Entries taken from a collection
----------------------------------------

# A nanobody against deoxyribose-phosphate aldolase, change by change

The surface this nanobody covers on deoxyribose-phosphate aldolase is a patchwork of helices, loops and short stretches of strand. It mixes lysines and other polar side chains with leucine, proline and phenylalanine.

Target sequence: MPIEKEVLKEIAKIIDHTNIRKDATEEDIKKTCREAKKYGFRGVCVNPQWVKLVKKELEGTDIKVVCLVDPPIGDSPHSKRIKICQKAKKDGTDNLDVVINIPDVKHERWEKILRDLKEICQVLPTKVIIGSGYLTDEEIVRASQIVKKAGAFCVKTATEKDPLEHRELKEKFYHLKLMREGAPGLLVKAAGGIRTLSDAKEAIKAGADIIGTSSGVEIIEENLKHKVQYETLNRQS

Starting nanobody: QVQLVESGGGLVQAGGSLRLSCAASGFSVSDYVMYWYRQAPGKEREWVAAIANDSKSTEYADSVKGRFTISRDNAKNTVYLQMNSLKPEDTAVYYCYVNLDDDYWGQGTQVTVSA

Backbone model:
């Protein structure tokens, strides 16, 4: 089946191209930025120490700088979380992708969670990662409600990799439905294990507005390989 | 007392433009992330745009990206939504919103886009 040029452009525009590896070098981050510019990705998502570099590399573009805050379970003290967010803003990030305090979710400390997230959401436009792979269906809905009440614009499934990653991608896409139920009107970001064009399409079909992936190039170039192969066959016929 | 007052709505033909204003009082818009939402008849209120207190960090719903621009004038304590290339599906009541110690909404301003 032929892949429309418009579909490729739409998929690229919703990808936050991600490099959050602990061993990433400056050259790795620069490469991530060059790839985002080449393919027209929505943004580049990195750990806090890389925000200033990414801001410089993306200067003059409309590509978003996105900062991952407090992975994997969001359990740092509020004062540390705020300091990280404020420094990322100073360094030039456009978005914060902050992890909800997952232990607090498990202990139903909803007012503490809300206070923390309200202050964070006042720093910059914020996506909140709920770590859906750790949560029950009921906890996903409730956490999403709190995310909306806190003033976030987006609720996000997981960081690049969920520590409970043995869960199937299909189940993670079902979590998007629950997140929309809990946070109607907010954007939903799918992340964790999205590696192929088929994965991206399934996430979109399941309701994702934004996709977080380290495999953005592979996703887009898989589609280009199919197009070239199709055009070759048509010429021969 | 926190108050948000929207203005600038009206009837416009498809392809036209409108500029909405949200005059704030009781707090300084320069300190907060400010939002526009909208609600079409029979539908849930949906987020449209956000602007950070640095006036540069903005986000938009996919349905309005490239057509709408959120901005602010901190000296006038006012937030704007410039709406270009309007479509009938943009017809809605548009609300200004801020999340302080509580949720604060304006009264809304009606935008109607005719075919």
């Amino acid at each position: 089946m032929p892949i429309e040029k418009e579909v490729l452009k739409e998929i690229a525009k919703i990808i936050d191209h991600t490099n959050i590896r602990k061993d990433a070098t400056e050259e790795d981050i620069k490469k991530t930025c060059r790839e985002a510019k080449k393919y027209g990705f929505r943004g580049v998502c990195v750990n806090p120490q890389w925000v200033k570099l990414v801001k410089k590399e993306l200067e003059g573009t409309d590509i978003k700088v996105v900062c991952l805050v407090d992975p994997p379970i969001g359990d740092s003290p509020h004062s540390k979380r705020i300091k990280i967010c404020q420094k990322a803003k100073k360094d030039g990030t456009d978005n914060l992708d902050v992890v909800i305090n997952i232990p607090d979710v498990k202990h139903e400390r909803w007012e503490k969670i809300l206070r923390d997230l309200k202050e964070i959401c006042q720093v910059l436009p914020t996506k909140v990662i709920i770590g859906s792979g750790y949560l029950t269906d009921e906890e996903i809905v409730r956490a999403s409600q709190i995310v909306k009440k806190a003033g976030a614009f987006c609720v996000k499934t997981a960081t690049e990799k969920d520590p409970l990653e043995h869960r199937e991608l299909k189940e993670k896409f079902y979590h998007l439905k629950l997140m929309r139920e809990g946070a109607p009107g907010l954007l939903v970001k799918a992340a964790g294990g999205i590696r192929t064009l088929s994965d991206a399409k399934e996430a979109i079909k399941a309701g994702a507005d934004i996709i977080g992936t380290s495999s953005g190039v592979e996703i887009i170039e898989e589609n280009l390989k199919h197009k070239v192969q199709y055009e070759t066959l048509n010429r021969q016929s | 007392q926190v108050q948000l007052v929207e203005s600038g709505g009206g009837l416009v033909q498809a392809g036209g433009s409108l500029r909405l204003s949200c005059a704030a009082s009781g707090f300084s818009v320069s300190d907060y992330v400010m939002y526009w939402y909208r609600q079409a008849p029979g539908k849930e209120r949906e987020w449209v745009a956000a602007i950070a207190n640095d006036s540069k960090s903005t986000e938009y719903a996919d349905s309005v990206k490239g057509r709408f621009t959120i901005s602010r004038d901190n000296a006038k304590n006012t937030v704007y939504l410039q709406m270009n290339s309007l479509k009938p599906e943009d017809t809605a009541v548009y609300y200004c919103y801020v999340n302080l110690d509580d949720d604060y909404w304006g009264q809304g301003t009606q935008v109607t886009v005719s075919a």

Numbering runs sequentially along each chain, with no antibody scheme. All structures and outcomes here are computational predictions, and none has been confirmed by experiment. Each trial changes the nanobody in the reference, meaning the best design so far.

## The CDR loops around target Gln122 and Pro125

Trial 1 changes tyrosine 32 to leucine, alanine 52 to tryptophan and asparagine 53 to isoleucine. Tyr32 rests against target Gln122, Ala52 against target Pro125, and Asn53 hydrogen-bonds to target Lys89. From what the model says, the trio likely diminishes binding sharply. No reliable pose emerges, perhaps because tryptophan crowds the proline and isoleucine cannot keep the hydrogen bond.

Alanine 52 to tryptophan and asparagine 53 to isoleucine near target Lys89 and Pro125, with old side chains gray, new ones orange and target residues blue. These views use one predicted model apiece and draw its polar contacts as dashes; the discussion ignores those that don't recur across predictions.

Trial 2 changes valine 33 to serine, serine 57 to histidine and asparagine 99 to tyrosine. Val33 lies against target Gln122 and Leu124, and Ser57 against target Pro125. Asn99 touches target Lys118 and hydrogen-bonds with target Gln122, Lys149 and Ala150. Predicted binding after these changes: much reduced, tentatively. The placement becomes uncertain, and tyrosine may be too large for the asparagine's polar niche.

----------------------------------------

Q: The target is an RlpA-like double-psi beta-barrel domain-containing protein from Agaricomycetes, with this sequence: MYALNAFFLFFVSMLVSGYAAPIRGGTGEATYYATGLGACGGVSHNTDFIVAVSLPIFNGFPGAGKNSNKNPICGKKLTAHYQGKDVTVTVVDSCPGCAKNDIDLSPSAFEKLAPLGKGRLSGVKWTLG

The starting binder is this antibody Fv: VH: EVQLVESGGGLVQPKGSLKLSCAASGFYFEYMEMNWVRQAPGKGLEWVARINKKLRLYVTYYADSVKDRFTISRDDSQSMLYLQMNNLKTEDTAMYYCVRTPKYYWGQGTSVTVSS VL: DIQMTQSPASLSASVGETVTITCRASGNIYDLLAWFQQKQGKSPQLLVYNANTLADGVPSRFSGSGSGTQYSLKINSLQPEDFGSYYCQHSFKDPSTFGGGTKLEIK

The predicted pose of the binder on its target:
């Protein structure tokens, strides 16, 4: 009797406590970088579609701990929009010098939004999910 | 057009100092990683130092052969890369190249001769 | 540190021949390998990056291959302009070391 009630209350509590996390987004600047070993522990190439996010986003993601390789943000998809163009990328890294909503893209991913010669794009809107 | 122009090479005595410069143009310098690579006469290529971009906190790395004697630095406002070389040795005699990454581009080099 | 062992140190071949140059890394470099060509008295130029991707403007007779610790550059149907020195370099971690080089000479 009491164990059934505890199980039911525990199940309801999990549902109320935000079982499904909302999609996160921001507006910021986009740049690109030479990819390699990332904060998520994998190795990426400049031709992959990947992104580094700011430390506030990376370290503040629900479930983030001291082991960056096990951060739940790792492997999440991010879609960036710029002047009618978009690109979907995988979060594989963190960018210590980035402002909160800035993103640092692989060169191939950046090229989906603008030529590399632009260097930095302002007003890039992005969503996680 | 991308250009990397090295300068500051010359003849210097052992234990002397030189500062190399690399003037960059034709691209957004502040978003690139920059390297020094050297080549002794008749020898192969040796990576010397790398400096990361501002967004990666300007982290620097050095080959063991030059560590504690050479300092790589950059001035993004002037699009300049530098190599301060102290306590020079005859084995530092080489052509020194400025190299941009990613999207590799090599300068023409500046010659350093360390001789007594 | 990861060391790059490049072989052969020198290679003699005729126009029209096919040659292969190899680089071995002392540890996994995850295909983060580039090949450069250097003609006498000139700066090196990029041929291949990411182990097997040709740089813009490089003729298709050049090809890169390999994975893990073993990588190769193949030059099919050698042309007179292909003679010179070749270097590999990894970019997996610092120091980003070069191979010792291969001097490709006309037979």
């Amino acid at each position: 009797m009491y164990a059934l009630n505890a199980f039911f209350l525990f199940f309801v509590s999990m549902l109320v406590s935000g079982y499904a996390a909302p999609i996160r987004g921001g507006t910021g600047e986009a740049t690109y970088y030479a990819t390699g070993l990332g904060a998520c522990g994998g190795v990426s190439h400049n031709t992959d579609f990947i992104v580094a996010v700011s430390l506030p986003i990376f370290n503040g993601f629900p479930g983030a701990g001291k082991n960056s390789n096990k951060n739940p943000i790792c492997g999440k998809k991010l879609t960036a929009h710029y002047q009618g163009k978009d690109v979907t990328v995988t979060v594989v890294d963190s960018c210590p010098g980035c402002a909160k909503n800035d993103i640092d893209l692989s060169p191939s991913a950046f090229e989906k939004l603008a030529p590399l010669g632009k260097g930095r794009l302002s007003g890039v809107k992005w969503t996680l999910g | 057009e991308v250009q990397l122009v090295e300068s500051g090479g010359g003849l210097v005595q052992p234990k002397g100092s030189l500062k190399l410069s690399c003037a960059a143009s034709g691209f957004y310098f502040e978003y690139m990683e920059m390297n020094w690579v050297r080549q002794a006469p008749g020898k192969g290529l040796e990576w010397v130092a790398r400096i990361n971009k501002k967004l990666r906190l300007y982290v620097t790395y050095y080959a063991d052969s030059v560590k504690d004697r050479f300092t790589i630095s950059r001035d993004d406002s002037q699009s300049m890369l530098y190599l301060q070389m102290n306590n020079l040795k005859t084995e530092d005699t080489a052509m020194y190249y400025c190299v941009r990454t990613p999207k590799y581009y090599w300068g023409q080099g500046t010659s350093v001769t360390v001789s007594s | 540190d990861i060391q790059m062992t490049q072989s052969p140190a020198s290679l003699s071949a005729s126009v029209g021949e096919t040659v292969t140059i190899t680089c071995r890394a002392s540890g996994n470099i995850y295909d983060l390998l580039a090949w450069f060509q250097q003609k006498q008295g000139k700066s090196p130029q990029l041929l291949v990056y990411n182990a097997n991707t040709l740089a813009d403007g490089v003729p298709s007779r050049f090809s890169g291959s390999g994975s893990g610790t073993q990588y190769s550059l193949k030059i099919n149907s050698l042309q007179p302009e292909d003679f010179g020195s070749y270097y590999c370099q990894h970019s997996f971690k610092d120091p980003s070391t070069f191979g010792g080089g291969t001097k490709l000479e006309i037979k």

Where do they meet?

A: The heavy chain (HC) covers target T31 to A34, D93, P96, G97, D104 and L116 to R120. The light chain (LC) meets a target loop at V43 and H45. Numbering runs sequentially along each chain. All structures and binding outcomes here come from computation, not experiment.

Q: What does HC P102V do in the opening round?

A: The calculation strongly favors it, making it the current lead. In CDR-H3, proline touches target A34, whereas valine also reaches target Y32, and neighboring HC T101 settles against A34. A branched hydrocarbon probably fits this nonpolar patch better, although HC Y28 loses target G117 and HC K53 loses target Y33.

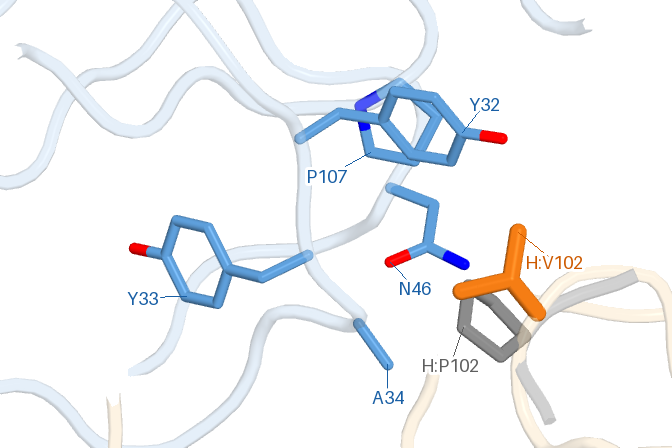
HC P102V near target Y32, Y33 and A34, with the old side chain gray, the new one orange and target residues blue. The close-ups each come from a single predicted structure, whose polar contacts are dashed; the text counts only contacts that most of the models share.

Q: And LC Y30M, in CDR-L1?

----------------------------------------

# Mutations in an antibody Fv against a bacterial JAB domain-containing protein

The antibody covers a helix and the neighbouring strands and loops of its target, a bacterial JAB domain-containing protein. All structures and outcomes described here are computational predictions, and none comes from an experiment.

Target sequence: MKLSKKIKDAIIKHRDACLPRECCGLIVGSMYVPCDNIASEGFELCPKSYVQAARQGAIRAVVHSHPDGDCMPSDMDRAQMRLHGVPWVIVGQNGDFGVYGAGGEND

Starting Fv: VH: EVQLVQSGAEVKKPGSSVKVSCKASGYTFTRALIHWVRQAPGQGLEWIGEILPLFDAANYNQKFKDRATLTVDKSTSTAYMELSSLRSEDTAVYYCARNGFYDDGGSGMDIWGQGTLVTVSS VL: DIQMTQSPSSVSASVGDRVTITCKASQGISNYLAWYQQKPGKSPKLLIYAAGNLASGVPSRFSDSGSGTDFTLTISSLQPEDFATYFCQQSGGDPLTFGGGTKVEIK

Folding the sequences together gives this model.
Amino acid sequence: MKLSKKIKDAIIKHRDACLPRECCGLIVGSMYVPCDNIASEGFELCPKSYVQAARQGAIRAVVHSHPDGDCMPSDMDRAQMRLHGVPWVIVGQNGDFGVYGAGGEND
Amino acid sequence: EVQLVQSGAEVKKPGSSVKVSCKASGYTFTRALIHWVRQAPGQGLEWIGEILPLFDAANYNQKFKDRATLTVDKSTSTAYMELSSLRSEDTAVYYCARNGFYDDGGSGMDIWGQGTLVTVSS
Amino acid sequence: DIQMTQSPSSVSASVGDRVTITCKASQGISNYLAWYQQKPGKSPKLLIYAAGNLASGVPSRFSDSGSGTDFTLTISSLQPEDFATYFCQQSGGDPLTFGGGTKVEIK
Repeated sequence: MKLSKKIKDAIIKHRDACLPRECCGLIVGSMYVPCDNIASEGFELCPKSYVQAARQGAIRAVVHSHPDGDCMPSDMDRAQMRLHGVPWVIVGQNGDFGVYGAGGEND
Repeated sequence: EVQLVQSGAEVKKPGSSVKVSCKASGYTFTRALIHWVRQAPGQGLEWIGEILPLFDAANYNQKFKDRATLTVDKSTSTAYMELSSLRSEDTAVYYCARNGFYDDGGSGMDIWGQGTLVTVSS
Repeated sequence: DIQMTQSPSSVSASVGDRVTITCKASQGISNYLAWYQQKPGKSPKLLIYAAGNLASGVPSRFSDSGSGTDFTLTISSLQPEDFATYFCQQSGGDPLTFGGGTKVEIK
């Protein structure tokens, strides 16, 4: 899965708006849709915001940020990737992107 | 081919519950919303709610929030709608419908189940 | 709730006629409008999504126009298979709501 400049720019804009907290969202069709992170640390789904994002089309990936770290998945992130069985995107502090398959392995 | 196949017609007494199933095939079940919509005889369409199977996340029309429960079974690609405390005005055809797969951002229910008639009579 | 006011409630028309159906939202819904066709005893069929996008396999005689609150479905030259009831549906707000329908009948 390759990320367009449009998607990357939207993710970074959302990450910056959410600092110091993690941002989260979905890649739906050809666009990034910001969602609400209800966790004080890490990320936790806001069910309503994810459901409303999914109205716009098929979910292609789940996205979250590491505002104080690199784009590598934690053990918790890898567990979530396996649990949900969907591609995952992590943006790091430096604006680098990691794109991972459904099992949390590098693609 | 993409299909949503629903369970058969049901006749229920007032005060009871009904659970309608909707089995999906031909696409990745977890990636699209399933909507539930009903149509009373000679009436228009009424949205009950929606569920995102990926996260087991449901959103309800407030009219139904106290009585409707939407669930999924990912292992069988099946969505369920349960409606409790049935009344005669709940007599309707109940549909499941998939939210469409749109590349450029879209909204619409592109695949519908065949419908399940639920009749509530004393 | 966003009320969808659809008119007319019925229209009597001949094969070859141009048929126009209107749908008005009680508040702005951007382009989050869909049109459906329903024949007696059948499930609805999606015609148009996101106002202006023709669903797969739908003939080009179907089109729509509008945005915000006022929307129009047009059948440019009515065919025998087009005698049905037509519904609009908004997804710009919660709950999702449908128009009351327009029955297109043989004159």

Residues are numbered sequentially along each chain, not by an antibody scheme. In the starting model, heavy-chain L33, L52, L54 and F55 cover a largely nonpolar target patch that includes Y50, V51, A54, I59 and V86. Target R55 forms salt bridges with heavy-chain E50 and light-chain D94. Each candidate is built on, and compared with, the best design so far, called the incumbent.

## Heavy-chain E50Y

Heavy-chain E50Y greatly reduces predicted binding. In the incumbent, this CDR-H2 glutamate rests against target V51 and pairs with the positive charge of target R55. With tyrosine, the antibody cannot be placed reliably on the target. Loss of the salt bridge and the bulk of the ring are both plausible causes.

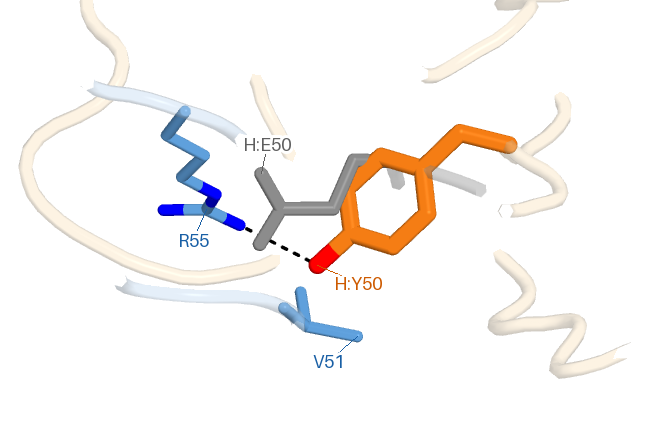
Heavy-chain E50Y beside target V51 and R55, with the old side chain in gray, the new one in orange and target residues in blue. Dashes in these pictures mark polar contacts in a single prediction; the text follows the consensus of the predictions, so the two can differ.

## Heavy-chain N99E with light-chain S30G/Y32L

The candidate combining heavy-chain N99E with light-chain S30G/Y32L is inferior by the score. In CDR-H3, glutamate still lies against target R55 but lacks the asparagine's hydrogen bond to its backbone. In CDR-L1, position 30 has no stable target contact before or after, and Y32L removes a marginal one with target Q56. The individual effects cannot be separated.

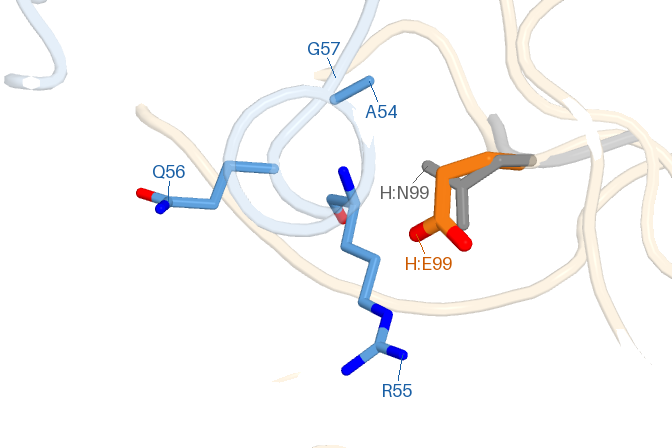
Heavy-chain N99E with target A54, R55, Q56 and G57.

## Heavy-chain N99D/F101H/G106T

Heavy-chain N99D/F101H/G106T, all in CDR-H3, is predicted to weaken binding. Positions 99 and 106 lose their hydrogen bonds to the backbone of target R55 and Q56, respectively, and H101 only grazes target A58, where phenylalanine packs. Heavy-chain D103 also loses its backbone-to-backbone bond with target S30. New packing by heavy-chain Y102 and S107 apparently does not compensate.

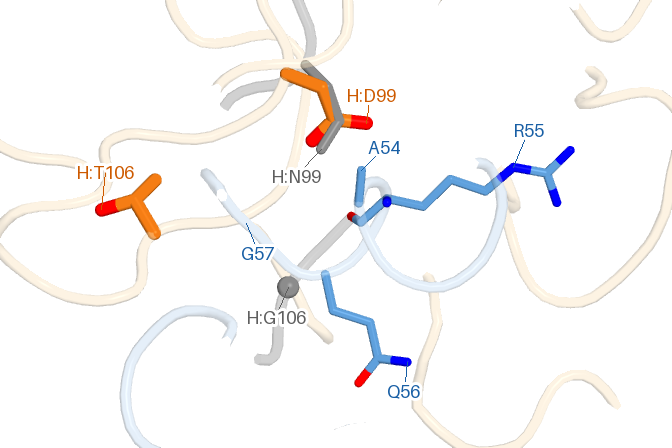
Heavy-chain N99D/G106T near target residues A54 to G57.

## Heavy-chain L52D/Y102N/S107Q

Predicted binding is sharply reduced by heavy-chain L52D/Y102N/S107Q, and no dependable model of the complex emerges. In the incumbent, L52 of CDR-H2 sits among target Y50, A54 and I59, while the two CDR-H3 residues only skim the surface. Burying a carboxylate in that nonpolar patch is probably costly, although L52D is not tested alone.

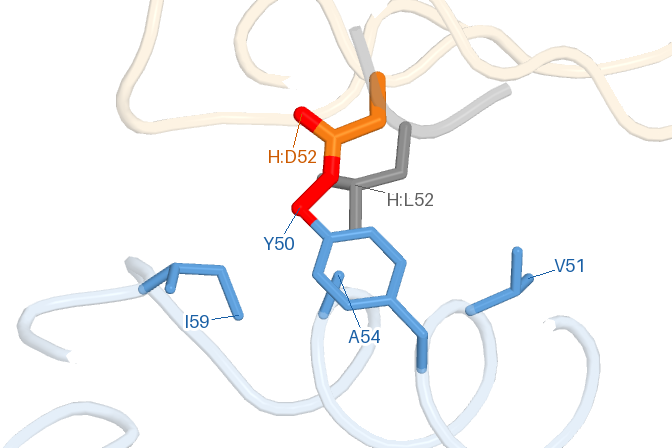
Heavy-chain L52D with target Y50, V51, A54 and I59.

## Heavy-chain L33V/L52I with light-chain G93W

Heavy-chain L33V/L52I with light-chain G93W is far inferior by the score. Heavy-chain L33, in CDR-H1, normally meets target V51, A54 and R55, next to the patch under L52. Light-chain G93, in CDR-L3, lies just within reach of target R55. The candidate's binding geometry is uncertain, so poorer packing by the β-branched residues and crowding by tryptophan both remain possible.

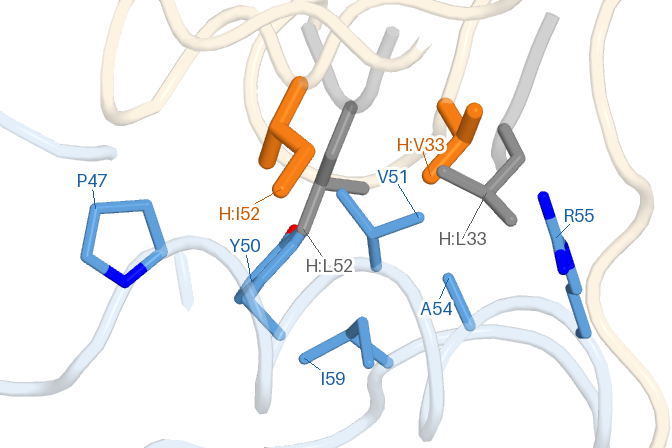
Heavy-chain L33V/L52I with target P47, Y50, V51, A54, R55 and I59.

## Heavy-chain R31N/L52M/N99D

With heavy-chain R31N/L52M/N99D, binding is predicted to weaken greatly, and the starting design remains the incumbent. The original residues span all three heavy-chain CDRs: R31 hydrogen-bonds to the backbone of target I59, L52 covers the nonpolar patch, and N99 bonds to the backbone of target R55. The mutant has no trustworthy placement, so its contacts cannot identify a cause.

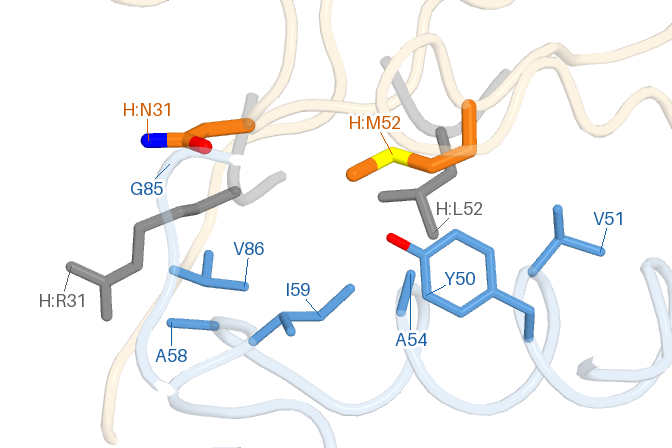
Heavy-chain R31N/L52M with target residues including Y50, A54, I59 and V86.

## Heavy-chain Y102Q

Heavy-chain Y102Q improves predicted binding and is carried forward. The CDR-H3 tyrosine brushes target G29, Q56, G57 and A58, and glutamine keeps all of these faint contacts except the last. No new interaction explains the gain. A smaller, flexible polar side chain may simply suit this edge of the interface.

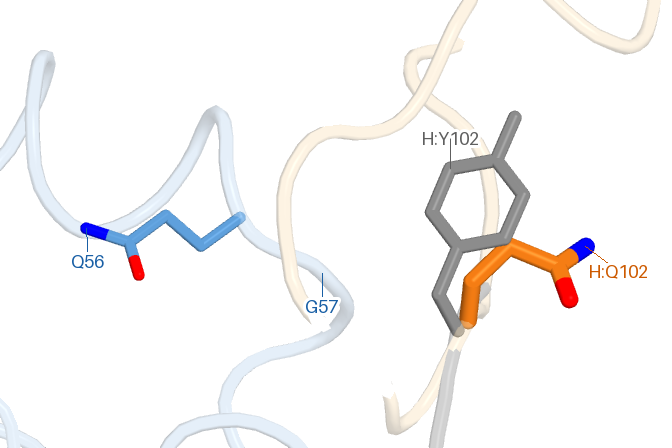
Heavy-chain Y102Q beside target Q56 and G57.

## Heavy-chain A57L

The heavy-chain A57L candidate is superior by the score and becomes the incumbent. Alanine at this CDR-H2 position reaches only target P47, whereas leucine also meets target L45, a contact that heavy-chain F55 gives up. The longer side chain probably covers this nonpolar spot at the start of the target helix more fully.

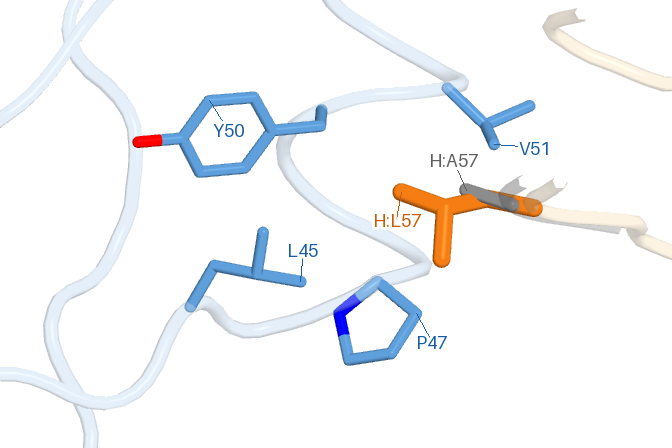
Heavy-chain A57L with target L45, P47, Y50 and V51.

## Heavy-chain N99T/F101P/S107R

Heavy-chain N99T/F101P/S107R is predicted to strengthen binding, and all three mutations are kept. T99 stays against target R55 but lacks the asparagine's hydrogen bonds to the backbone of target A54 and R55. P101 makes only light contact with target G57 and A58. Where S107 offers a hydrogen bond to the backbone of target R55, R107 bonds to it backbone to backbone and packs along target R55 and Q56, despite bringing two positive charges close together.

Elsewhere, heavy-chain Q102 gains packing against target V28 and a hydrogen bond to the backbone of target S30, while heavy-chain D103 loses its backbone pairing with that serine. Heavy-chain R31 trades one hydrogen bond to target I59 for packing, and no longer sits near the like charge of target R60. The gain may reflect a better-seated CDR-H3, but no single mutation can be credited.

----------------------------------------

▶ What is expected: Leaving out the pictures, please output the lines in the entries above from the one with "Predicted binding is" through the one with "## Heavy-chain L33V/L52I", exactly as they are.

▶ Solution to this exercise:
Predicted binding is sharply reduced by heavy-chain L52D/Y102N/S107Q, and no dependable model of the complex emerges. In the incumbent, L52 of CDR-H2 sits among target Y50, A54 and I59, while the two CDR-H3 residues only skim the surface. Burying a carboxylate in that nonpolar patch is probably costly, although L52D is not tested alone.

Heavy-chain L52D with target Y50, V51, A54 and I59.

## Heavy-chain L33V/L52I with light-chain G93W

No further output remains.